The primary evidence relied upon by Mr. Mrotek was the deposition testimony of Mr. Serpa. Mr. Mrotek presented the deposition testimony of Mr. Serpa to show that the toe binding on the right ski came loose. Mr. Serpa testified that he found a piece of the binding with three rusty screws protruding from it. There was also testimony by Mr. Serpa that he returned the defective ski to EMO and was given a replacement. There was also evidence to show that the skis rented by Mr. Mrotek were not tested for weakness by EMO prior to 1997-98 ski season.
EMO took the position that nothing happened to the skis that were rented to Mr. Mrotek. According to EMO's records the skis rented to Mr. Mrotek were returned in good condition and were rented out again the day after Mr. Mrotek returned them. EMO presented an affidavit from its management employee, Charlie McDaniels. Mr. McDaniels indicated that the bindings used on the skis rented by EMO were made of aluminum or were galvanized and would not rust.
In looking at the evidence in the light most favorable to Mr. Mrotek, we do not
find a material issue of fact in dispute. EMO presented evidence to establish that no defect
existed in the skis rented to Mr. Mrotek. In fact, there was evidence that Mr. Mrotek
examined the skis before renting them and found nothing wrong. EMO also established that
they had no record to show that Mr. Serpa or Mr. Mrotek turned in a broken ski. Mr. Mrotek
presented bare testimonial evidence to show that a toe binding broke loose from the right ski.
No actual evidence was introduced showing the defective ski or the parts that were allegedly
broken from the ski. See Williams v. Precision Coil, Inc., 194 W. Va. 52, 61 n.14, 459
S.E.2d 329, 338 n.14 (1995) ([S]elf-serving assertions without factual support in the record
will not defeat a motion for summary judgment.). The only reasonable conclusion that
could be reached from all the evidence is that Mr. Mrotek fell while skiing. The mere fact
of falling while skiing is not actionable negligence. See Painter v.

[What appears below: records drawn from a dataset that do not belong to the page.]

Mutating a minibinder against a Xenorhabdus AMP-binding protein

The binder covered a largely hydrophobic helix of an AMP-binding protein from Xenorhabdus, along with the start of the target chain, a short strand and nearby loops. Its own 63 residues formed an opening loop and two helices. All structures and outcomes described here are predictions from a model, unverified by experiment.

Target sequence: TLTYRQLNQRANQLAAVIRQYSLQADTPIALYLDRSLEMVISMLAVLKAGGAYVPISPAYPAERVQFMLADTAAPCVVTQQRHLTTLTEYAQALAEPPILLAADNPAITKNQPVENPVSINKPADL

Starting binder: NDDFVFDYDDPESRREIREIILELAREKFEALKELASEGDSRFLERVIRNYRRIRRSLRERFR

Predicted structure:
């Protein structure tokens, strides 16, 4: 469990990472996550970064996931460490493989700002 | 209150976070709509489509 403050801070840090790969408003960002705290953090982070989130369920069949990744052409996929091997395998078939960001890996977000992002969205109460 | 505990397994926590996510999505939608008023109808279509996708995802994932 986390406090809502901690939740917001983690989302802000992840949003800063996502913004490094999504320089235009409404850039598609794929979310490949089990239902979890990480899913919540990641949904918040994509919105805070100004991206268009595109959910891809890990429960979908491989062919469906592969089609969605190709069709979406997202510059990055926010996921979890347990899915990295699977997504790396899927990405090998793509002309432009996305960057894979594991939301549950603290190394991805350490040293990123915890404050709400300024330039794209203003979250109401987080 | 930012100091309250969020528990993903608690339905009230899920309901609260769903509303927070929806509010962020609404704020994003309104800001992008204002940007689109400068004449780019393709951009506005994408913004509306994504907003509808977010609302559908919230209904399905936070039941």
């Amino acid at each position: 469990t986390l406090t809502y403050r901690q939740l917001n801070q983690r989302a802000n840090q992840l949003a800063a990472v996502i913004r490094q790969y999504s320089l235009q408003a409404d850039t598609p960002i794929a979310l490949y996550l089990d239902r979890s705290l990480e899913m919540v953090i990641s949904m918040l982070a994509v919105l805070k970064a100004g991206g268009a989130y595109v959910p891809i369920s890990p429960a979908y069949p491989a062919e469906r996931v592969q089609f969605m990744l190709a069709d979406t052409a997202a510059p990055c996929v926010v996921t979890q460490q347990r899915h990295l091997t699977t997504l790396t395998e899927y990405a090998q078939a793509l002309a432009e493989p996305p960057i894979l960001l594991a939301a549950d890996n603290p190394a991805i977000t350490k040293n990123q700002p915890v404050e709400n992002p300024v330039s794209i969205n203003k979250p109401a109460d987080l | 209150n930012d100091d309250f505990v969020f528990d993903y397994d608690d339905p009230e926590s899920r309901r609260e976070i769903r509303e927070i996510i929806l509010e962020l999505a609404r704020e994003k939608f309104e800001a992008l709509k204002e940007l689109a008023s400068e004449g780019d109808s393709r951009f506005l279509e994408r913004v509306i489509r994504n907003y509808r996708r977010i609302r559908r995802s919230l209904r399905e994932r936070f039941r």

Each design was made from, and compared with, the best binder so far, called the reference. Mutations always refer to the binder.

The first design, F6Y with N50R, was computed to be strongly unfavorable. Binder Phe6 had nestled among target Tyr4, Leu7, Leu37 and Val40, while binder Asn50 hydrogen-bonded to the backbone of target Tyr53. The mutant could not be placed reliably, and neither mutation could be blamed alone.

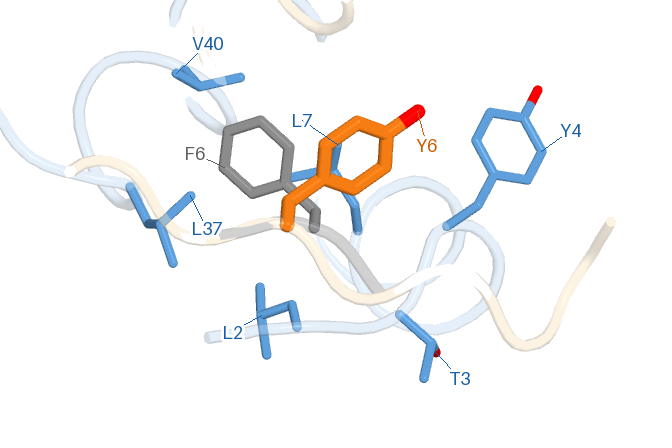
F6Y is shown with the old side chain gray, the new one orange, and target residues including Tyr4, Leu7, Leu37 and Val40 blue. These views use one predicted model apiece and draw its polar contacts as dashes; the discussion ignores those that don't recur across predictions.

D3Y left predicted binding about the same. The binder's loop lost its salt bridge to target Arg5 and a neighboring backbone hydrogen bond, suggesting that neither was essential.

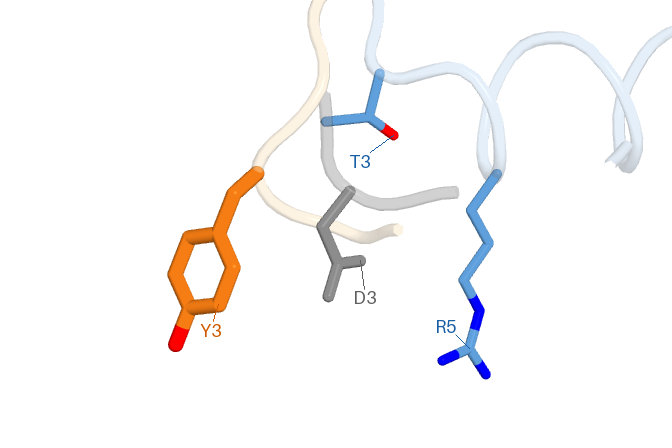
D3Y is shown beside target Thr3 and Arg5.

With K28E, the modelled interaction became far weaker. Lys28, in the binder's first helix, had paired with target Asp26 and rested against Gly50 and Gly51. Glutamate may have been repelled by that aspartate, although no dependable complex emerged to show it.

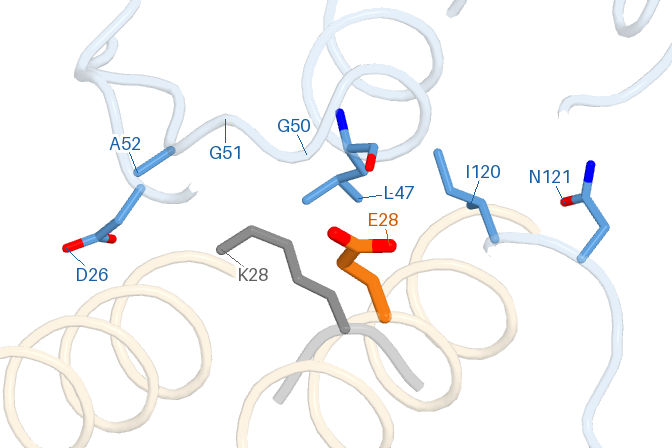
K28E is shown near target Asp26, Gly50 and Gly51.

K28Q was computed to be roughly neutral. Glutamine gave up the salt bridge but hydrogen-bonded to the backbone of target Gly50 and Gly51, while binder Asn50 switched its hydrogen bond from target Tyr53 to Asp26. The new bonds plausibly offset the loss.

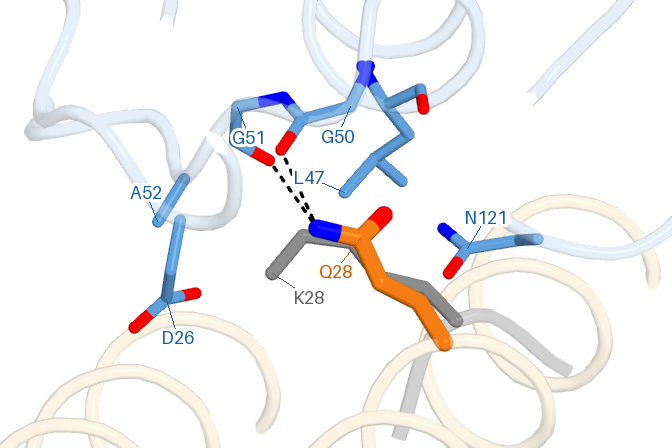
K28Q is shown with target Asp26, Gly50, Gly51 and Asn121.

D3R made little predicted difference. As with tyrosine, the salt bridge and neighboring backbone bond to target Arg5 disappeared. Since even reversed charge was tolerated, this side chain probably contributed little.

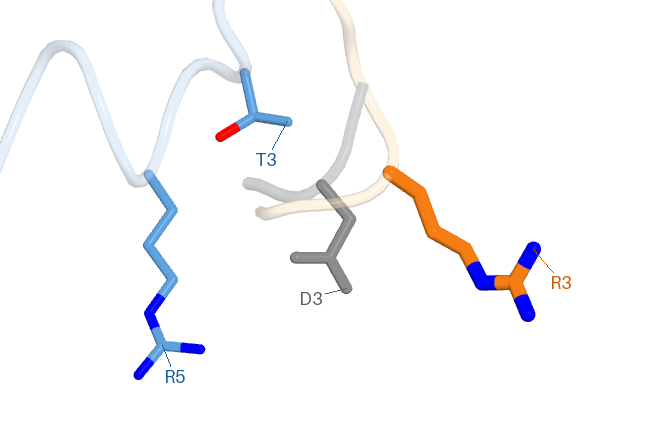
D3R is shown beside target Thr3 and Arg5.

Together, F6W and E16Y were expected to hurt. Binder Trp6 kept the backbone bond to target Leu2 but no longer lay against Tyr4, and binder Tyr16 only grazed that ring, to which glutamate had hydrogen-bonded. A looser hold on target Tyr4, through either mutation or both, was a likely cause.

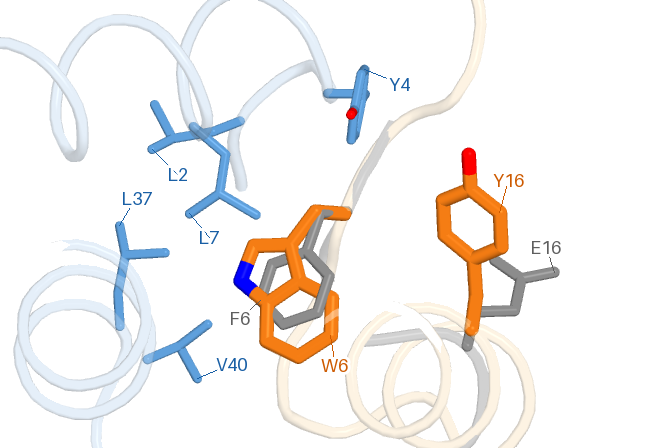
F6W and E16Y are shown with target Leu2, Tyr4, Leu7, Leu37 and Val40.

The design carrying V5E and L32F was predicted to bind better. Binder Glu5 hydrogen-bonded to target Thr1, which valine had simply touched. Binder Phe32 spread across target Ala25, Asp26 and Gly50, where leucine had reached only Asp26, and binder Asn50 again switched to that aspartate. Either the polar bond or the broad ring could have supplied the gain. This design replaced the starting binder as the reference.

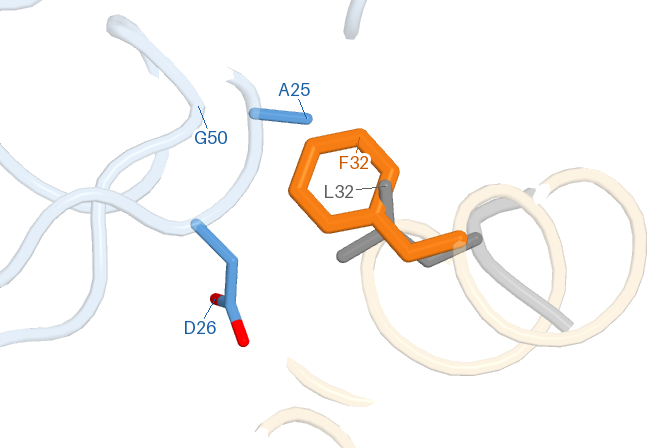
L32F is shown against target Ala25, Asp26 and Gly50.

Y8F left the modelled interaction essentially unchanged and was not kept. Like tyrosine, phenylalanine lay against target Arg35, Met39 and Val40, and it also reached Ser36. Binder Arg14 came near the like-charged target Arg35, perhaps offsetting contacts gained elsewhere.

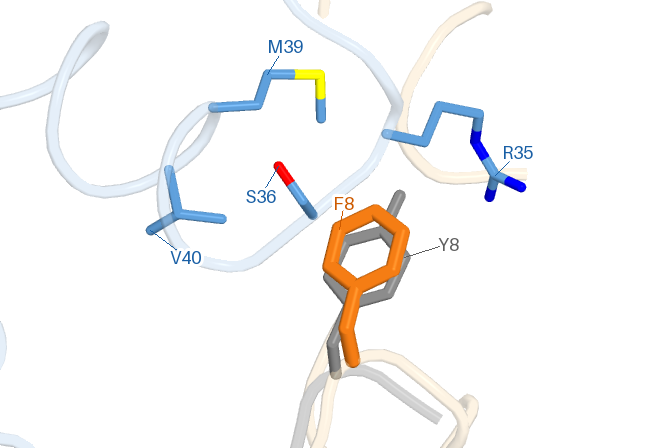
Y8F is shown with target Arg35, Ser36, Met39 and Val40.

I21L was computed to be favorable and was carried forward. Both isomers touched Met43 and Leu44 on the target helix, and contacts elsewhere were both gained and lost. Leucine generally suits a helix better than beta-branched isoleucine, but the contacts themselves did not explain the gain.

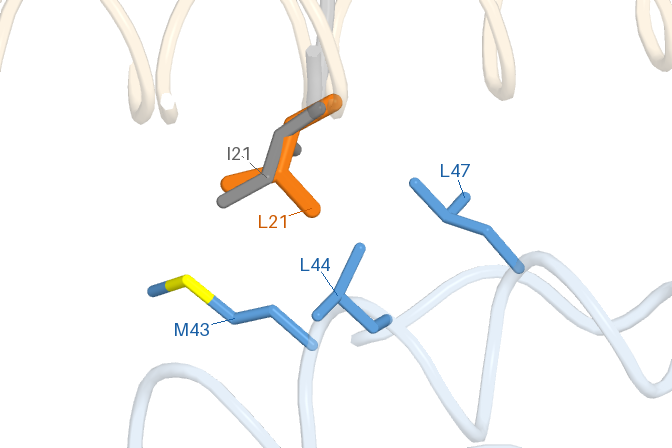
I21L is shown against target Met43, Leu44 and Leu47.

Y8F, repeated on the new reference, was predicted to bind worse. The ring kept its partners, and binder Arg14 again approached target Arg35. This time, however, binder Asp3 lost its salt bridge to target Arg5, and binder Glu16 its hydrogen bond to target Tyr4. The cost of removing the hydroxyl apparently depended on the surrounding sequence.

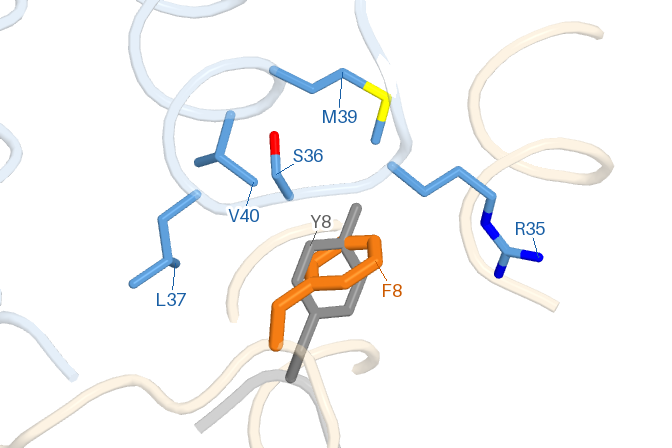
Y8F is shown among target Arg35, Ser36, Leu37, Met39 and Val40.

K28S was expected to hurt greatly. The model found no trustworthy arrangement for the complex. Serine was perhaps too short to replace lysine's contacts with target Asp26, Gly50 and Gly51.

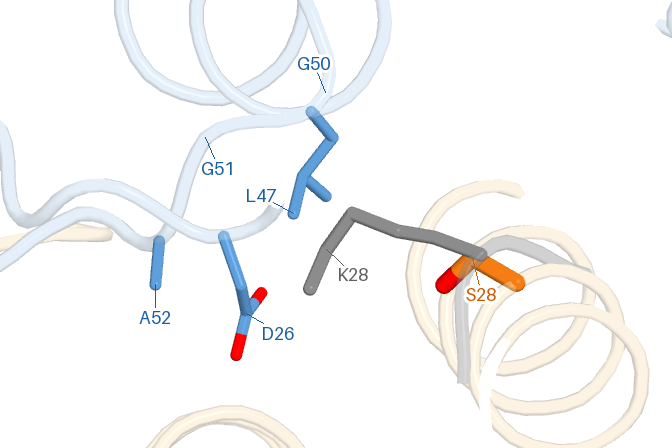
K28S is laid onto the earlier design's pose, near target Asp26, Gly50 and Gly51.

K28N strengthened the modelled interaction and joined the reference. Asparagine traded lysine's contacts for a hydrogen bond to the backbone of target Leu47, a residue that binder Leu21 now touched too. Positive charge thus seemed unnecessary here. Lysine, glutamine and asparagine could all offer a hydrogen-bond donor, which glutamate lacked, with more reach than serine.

Peavy, 192 W. Va. 189,
192-93, 451 S.E.2d 755, 758-59 (1994) ([T]he party opposing summary judgment must
satisfy the burden of proof by offering more than a mere 'scintilla of evidence,' and must
produce evidence sufficient for a reasonable jury to find in a nonmoving party's favor.); Syl.
pt.1, in part, Parsley v. General Motors Acceptance Corp., 167 W. Va. 866, 280 S.E.2d 703
(1981) (In order to establish a prima facie case of negligence in West Virginia, it must be
shown that the defendant has been guilty of some act or omission[.]). Consequently,
summary judgment was appropriate under the facts of this case.